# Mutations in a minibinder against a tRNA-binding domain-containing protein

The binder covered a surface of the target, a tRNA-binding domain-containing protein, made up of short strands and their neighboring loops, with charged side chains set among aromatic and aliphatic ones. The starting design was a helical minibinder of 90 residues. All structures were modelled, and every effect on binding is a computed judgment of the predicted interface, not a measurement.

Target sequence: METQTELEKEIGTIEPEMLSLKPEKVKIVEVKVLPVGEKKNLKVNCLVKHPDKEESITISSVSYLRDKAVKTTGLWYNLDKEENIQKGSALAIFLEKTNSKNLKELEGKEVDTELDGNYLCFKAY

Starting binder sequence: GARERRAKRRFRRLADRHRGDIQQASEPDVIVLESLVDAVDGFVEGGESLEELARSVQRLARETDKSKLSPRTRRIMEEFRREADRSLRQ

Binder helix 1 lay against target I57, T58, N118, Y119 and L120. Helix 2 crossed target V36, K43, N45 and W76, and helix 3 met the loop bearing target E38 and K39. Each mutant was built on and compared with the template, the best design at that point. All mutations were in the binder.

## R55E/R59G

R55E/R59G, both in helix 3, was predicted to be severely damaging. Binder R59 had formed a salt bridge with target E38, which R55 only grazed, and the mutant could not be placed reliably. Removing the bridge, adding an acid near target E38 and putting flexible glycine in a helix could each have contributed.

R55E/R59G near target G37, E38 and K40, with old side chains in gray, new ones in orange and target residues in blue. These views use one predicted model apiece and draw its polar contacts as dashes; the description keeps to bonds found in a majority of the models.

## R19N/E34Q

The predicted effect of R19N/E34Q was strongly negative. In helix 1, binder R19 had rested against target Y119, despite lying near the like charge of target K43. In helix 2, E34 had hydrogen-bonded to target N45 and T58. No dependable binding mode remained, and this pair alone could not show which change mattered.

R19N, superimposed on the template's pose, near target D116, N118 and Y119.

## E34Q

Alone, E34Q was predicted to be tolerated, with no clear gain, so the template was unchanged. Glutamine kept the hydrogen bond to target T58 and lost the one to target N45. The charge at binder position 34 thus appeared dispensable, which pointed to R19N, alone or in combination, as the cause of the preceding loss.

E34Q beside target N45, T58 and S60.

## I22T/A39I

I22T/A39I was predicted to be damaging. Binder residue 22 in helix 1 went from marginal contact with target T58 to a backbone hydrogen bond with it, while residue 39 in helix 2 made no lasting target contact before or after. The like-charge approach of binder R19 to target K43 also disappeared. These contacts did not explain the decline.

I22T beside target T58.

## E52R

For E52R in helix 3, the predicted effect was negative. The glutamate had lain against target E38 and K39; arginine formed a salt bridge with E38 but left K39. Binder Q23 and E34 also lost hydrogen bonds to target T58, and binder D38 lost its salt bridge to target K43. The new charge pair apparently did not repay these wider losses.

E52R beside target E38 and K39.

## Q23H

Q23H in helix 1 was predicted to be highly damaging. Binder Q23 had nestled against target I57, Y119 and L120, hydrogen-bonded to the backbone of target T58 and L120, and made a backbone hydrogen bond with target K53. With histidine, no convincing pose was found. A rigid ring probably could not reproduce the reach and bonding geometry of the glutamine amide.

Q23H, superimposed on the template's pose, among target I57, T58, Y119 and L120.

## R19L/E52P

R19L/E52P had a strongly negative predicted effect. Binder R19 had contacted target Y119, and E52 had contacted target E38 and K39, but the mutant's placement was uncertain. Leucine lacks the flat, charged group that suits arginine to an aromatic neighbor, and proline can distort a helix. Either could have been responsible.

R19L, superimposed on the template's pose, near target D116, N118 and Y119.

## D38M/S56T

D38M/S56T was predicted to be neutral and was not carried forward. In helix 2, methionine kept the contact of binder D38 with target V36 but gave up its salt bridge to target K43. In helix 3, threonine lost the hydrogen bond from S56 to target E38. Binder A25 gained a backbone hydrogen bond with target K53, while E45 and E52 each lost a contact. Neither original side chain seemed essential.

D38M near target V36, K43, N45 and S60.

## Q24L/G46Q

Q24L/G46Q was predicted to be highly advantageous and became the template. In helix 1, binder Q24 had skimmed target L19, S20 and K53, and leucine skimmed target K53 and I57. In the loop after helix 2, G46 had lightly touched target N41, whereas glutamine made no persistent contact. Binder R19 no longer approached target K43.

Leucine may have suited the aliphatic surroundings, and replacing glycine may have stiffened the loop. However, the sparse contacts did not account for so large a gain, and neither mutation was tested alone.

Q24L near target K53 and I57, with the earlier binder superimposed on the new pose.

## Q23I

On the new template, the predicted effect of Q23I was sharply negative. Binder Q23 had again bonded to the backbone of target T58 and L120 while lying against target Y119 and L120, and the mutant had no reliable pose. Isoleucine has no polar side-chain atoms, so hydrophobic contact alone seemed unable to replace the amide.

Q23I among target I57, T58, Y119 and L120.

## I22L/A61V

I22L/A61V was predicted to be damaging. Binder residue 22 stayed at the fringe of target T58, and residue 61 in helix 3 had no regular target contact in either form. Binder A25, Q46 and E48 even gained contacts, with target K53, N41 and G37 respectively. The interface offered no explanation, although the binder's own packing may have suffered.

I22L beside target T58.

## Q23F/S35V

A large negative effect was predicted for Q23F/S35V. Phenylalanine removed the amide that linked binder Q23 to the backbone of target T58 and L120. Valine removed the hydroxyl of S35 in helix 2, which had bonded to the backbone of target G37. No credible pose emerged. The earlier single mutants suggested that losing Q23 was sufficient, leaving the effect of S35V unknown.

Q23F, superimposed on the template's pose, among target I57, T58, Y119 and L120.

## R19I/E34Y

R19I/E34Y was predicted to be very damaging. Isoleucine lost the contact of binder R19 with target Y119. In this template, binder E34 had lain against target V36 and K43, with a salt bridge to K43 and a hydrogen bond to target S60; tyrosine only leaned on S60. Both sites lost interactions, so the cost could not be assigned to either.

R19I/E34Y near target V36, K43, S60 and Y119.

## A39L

▶ TASK TO CARRY OUT
Go through the data and return each line where the word "superimposed" appears.

▶ RESPONSE TO THE EXERCISE
R19N, superimposed on the template's pose, near target D116, N118 and Y119.
Q23H, superimposed on the template's pose, among target I57, T58, Y119 and L120.
R19L, superimposed on the template's pose, near target D116, N118 and Y119.
Q24L near target K53 and I57, with the earlier binder superimposed on the new pose.
Q23F, superimposed on the template's pose, among target I57, T58, Y119 and L120.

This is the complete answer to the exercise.